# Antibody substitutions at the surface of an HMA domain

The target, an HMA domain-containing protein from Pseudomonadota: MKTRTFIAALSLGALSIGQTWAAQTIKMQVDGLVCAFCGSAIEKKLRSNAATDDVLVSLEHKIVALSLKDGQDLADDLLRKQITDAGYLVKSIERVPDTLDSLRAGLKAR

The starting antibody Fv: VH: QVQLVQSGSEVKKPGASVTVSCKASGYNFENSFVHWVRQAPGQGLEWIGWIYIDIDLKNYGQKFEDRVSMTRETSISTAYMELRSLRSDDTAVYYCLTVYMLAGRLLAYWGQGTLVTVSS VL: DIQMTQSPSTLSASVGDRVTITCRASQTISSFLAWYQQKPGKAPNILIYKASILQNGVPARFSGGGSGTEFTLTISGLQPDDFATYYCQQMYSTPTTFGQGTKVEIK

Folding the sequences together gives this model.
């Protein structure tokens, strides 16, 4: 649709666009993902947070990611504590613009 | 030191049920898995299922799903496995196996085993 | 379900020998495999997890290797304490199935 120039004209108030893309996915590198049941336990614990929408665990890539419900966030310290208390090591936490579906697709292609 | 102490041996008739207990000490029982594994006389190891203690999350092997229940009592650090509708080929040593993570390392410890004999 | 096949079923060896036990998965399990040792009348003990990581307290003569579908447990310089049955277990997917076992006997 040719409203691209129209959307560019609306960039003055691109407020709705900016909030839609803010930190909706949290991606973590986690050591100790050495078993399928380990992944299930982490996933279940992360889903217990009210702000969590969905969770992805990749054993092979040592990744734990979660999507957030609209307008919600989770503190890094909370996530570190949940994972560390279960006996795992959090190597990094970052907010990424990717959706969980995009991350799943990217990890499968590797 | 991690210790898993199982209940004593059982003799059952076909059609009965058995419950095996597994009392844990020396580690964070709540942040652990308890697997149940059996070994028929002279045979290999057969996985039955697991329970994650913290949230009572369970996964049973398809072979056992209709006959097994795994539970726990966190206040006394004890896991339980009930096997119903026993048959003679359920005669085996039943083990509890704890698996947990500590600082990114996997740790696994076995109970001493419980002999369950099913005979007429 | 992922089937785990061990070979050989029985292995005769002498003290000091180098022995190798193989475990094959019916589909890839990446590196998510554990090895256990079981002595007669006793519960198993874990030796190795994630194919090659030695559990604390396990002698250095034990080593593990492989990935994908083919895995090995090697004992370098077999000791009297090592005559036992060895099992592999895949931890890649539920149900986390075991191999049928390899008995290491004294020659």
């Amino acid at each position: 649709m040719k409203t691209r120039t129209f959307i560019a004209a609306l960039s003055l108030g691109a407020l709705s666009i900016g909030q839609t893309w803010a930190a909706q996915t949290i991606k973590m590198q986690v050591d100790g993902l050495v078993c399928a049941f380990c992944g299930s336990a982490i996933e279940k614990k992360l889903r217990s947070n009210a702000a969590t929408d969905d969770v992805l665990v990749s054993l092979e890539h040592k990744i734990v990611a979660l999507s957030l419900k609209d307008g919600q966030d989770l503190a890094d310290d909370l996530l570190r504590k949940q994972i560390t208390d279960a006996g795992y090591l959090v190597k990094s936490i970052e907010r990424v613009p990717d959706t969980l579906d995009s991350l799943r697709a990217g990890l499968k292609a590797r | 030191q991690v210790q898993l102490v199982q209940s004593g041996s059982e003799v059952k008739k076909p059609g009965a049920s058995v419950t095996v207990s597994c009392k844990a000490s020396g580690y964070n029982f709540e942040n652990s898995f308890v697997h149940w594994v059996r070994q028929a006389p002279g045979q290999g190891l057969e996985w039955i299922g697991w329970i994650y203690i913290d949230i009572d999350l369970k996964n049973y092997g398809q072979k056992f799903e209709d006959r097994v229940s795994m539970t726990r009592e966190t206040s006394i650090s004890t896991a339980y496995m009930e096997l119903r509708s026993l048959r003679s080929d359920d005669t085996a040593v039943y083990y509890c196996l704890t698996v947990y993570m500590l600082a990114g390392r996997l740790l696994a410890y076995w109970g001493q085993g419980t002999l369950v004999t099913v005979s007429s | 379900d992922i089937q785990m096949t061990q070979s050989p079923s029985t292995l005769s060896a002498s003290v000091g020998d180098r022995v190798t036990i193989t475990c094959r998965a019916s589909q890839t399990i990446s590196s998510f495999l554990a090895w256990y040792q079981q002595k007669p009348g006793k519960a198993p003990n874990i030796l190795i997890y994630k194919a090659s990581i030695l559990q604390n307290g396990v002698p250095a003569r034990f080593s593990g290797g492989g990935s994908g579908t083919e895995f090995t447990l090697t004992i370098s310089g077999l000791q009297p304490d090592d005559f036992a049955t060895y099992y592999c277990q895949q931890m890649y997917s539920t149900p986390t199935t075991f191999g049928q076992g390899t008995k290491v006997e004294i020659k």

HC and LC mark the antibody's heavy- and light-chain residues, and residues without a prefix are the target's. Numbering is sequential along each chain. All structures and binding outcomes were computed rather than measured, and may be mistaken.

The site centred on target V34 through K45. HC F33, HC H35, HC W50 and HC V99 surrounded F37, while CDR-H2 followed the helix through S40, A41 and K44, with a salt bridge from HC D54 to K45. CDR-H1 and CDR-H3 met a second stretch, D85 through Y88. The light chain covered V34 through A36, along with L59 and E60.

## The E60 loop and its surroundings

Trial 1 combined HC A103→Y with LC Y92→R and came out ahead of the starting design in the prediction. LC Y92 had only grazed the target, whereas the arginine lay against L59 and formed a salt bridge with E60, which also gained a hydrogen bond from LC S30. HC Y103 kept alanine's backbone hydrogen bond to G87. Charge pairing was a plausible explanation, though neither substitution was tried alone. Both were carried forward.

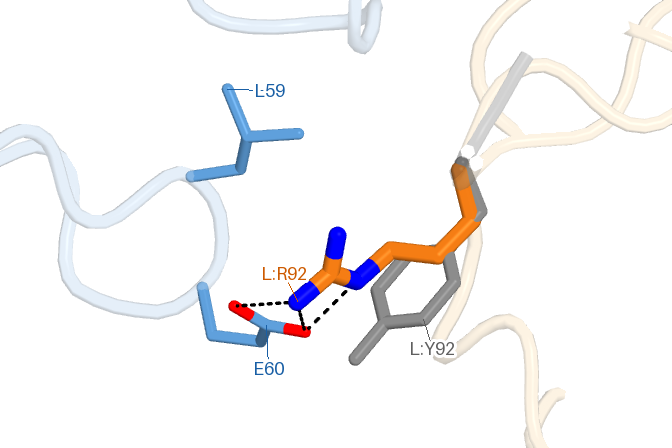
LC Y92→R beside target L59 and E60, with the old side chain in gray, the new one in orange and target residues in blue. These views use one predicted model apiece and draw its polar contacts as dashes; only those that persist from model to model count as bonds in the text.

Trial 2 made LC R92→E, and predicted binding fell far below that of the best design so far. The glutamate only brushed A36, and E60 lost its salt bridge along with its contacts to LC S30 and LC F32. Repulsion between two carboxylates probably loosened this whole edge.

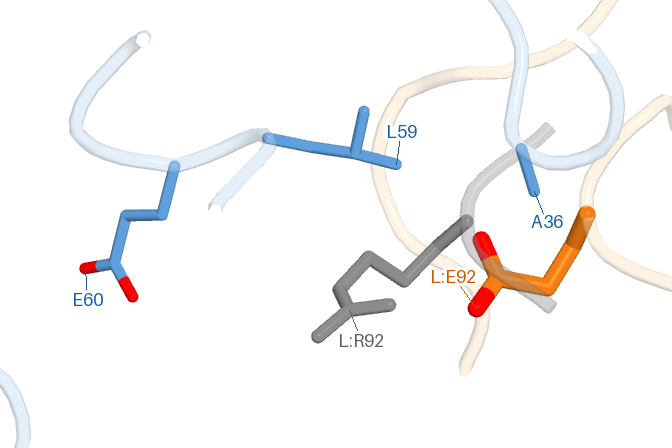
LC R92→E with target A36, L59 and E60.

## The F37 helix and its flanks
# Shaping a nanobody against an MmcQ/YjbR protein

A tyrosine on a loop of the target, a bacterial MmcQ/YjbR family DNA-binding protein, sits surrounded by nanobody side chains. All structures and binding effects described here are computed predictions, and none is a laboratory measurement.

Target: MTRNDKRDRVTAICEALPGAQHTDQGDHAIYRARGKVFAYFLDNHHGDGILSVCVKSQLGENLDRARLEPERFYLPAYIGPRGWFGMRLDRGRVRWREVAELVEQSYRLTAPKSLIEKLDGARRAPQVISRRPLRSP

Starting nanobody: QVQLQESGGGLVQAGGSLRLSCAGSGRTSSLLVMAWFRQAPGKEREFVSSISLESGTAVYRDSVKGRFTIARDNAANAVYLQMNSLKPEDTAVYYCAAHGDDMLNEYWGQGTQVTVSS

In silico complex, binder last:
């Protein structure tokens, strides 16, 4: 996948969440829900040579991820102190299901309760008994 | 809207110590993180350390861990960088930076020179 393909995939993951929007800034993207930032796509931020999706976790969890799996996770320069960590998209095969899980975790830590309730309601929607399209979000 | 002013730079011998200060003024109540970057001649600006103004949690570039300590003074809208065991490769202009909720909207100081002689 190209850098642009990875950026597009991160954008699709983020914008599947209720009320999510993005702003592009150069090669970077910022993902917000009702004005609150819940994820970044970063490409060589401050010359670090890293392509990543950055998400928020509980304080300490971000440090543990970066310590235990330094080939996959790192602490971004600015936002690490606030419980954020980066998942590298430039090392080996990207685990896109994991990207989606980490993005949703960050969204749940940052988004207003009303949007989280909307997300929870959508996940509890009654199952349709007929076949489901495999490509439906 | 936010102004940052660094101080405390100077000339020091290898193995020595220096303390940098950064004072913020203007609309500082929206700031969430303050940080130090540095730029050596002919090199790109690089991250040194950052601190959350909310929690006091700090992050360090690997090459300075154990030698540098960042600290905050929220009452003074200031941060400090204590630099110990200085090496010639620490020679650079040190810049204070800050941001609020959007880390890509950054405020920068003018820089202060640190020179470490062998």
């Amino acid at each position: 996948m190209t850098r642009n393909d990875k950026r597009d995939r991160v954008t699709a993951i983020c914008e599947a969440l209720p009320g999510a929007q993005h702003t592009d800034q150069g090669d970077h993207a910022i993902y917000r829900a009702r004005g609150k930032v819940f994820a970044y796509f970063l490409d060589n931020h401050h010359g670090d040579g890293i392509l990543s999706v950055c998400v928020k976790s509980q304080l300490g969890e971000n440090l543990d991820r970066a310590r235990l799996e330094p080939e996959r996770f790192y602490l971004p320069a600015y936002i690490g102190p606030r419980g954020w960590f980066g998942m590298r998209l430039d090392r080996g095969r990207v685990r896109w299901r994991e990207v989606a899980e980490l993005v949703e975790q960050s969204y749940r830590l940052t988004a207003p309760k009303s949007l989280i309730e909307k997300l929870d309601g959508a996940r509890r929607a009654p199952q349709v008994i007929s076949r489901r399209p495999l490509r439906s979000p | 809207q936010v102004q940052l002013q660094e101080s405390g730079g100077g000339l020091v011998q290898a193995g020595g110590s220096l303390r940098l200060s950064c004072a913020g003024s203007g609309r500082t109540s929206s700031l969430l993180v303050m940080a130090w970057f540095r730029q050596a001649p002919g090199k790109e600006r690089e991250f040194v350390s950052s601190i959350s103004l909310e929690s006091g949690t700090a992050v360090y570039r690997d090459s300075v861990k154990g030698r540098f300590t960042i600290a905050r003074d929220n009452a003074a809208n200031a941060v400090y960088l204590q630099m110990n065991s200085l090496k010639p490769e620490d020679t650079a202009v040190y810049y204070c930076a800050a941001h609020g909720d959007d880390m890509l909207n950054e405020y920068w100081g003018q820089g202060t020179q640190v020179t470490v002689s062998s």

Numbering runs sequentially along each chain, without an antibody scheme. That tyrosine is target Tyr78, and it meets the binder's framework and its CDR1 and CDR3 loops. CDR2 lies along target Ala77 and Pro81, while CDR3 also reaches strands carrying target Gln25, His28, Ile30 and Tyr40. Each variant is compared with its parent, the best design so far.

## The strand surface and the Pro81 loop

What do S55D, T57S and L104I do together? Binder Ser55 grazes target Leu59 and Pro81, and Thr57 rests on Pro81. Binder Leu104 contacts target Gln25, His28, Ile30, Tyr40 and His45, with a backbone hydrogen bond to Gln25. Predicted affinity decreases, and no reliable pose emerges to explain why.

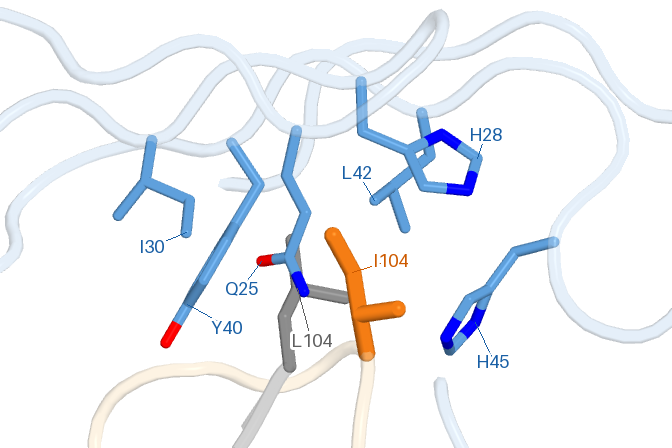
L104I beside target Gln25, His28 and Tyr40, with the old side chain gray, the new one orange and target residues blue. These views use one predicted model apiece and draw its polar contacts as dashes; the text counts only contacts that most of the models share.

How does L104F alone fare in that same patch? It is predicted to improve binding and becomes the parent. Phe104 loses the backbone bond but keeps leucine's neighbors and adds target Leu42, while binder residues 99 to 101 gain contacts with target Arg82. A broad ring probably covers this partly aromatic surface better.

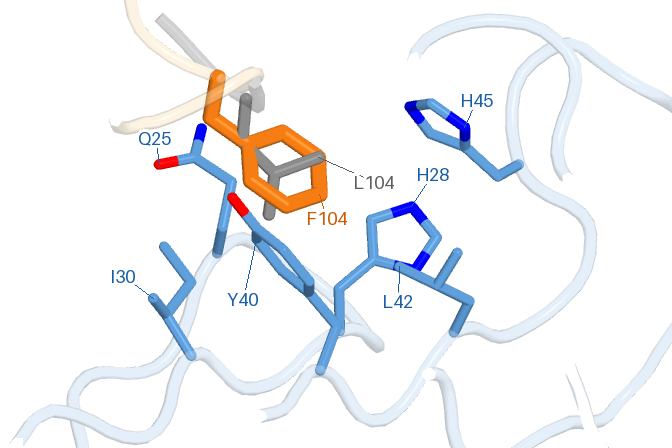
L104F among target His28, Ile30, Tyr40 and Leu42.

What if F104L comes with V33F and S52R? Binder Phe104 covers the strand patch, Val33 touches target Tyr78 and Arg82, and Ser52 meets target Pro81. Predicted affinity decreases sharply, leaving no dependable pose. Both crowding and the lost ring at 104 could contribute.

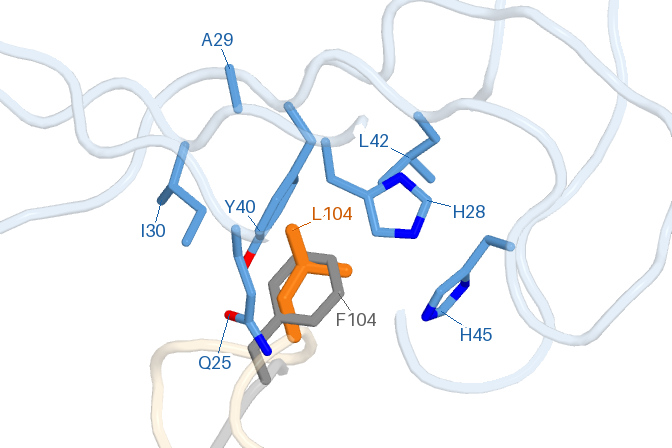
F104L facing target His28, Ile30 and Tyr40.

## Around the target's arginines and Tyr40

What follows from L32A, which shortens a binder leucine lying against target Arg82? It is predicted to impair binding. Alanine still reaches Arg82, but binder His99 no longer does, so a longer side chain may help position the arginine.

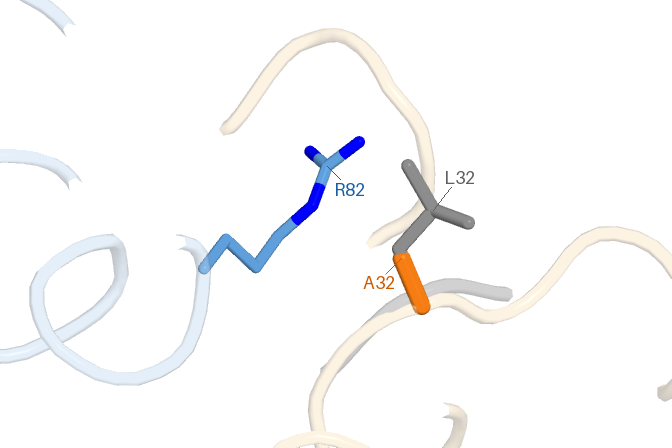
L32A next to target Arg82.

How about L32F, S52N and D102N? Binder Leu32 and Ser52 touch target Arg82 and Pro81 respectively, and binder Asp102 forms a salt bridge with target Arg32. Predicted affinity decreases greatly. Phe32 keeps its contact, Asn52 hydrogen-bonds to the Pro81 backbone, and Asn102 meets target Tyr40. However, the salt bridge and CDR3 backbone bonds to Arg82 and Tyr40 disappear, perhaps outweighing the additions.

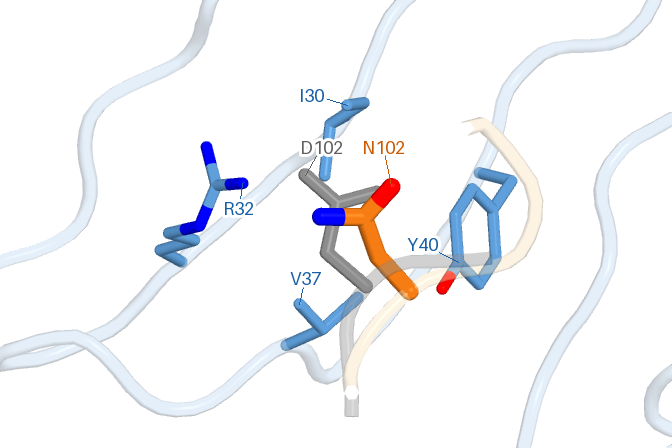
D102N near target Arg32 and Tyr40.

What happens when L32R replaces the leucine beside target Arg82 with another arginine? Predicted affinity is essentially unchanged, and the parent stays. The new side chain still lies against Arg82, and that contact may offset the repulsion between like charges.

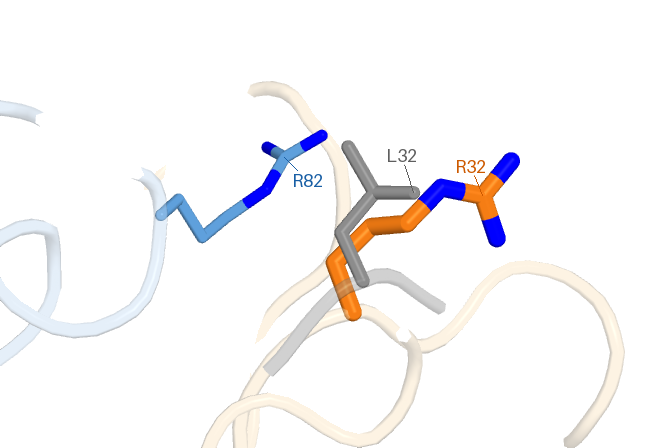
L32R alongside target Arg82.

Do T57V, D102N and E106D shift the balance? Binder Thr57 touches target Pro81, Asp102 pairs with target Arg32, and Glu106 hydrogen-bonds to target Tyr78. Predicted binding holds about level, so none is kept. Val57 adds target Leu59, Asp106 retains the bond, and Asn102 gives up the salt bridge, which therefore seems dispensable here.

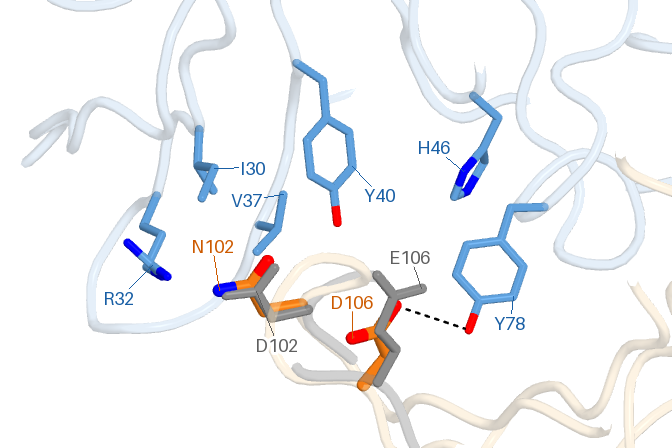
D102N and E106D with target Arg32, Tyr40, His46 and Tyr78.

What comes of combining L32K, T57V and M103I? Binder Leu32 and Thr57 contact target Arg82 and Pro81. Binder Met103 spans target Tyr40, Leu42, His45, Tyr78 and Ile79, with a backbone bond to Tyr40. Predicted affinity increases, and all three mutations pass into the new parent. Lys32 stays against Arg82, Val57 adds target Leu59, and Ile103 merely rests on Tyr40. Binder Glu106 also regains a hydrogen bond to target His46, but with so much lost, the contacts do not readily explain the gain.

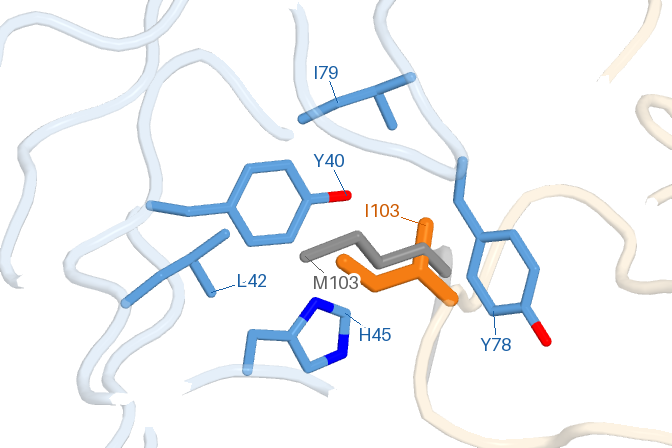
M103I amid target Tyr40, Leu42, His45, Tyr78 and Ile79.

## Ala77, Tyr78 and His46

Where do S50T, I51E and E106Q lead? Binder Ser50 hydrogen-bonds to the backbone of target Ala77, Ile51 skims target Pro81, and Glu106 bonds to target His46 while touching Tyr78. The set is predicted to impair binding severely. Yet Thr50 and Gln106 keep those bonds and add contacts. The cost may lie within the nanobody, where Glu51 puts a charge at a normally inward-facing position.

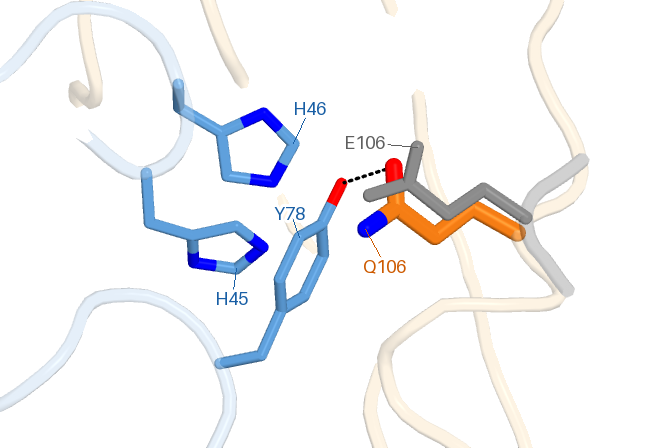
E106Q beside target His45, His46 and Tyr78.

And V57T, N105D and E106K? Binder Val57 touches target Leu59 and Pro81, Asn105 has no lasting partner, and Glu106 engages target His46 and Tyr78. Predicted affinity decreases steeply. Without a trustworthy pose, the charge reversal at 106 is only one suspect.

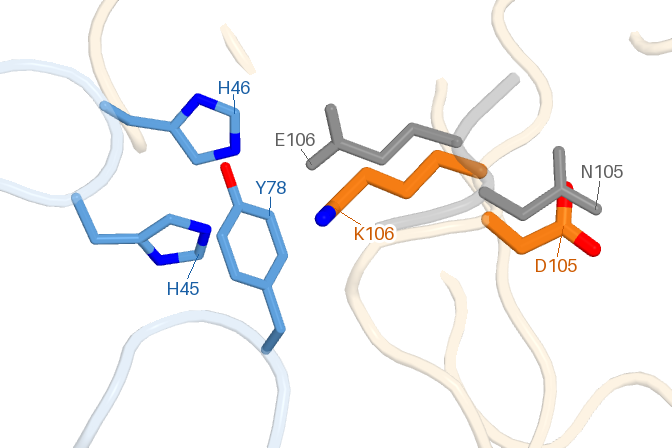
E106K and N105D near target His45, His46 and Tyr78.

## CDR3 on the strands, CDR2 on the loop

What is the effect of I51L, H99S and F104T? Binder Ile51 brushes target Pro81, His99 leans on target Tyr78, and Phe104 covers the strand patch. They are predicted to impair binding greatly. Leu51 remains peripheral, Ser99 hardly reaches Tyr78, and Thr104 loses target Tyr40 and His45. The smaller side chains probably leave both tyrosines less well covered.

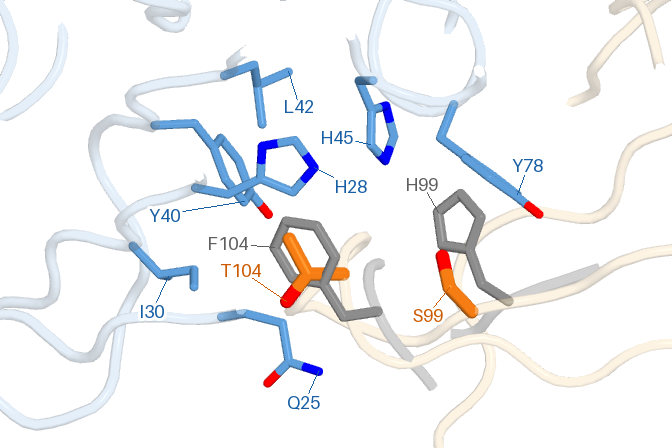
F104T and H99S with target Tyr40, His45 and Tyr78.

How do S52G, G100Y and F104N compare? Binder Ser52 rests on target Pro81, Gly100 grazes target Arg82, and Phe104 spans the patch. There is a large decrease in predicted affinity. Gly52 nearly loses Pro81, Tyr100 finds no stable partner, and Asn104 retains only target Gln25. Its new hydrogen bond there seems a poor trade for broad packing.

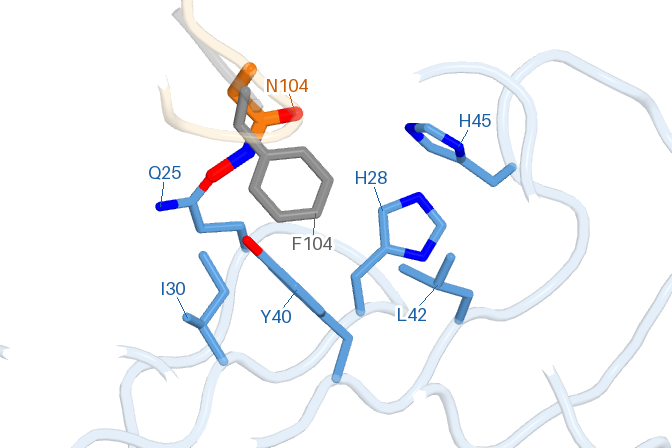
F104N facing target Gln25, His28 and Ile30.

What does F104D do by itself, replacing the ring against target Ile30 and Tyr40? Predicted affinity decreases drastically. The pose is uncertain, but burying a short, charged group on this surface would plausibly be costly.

###

• [Brief]: Everything from the first line above through the line that contains "The target, an" should be duplicated exactly, please, and nothing beyond it.

• [Output for this exercise]:
# Antibody substitutions at the surface of an HMA domain

The target, an HMA domain-containing protein from Pseudomonadota: MKTRTFIAALSLGALSIGQTWAAQTIKMQVDGLVCAFCGSAIEKKLRSNAATDDVLVSLEHKIVALSLKDGQDLADDLLRKQITDAGYLVKSIERVPDTLDSLRAGLKAR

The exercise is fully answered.